Music / Steampunk
Review: Slamboree, Marble Factory
I used to love the Chinese State Circus when it had a live band – four musicians with about forty strange-looking instruments who played a continuous exotic soundtrack throughout the show. Watching Slamboree (who are indeed a visual spectacle) gave me a flashback to that experience with the difference being that in Slamboree’s remix of things the music is meant to be centre stage and the circus antics come as performance embellishments. Or are they? This was thumping dance music driving post-Steampunk cabaret burlesquery like The Cramps discovering hip-hop at Arcadia via the reanimated shadows of Prodigy and Rage.

Gramski in hip-hoperatic flow
Despite being shrouded in stage smoke it was clear that tonight’s warm-up act Ghetto Funk Allstars was, in fact, one DJ with a laptop and a fondness for old-school drum’n’bass. Having come in from the fancily dressed throng in the daylight outside I was still adjusting to that when he slipped away, the smoke cleared and MC/poet Gramski gave us a short set of hip-hoperatics, lyrics squeezed onto tunes from Mozart and Bizet reflecting that the former’s Figaro may actually have been the godfather of rap.

Kathika Rabbit (and wig)
It was a nicely unexpected bridge towards what would follow as he handed over to Slamboree front woman Kathika Rabbit’s imposing figure, spotlit in leatherette burlesque gear beneath a ginormous Marie Antoinette wig. She was the cue for the circus to begin, with a wall of sound impressively whipped up by producer/guitarist Mike Freear and relentless drummer Charlie Stirzaker, a crew of minimally clad women dancers thronging her and sundry post-apocalyptic male denizens appearing through billowing smoke and a battering of light effects.
is needed now More than ever

Heavy Metal Pete in restraint
From that point on the stage was alive with an ever-changing series of scenarios more or less linked to the songs from the band’s debut album The Long Game. There was psycho-punk Heavy Metal Pete who variously appeared in chains (from which he escaped), marauded around with a power drill and ultimately did the ‘passing himself through a tennis racket’ trick including dislocating his shoulder and flopping an arm around with stomach-churning fluidity. The dancing crew re-emerged collectively as stone-faced geishas, scantily clad guerillas and retro Pans People complete with a Bucks Fizz style velcro rip-off moment, while individually they enacted Apache dancing, belly dancing and a wrestling match.

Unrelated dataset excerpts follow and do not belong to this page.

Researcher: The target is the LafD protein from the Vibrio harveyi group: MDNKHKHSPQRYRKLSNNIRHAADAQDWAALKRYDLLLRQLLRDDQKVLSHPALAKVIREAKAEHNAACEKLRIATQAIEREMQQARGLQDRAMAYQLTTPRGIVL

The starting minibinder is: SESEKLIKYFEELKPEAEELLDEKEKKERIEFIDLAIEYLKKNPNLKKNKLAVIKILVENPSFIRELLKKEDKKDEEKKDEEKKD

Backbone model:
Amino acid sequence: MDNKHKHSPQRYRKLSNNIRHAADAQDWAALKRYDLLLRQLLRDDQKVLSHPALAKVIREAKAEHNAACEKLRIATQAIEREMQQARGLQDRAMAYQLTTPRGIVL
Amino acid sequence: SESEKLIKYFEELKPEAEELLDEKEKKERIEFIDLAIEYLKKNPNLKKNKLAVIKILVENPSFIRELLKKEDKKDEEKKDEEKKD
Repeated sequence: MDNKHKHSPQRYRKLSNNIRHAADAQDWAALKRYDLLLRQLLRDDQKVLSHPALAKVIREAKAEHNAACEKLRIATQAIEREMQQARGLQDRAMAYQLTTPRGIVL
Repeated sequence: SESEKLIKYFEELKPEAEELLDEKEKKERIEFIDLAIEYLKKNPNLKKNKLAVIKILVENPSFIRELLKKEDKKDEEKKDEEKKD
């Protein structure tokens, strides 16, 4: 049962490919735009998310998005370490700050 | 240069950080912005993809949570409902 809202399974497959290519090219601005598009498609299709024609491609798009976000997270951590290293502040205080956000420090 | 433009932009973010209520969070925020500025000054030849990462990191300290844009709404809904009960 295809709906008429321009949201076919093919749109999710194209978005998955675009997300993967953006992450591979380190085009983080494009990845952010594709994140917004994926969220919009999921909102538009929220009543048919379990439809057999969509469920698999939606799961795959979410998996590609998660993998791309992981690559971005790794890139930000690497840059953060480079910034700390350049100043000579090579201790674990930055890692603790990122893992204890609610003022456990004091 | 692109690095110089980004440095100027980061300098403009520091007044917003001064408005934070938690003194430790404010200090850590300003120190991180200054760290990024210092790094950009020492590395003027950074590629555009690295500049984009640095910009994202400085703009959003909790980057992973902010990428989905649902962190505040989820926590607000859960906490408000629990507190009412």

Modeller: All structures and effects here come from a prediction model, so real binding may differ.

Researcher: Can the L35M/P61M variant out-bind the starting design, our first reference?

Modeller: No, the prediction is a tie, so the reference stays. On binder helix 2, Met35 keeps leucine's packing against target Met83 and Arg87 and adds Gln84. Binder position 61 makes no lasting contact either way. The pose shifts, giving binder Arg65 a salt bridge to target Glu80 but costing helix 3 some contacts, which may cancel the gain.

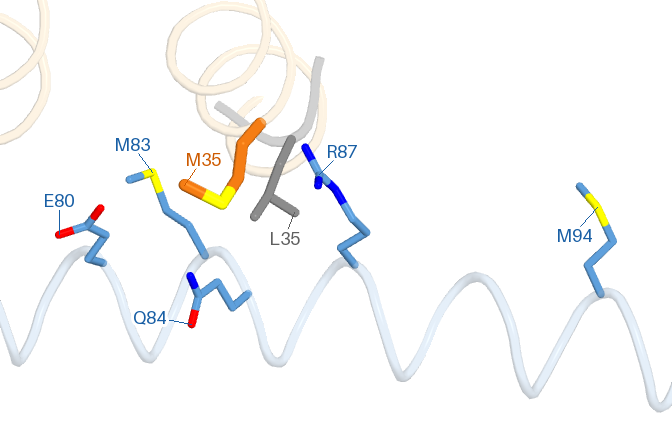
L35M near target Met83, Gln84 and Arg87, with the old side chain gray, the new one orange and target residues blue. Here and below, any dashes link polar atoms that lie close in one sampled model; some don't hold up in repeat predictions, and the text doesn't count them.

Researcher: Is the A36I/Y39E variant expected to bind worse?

Mike Freear juggles guitar and electronics
But what of the music? Well it was series of nicely crafted dance tunes with appropriate dollops of drops and breaks and nods to Grime, Trap, and Drum’&’Bass, though as ever with live rapping the faster numbers lost their lyrical clarity in the mist. Sometime trombonist and MC Joe Rogers’ feature number Reasons Why I Dance was a nice tribute to Ian Dury in its grimy way, while for the wrestling match Ms Rabbit delivered a scathing commentary in an Alice Russell style – ‘They want to be famous, but they don’t know what for”. Swapping between laptop, keyboard and guitar Mike Freear kept a rich range of tones characterising things and drummer Charlie’s impeccable timing never flagged.

Slamboree – the musical crew
All in all it was a fine show, therefore, compelling to watch and just the kind of thing you hope to find in a festival field at two in the morning … so it was once again disorientating to come out and find that it was still twilight and Friday night was only just beginning.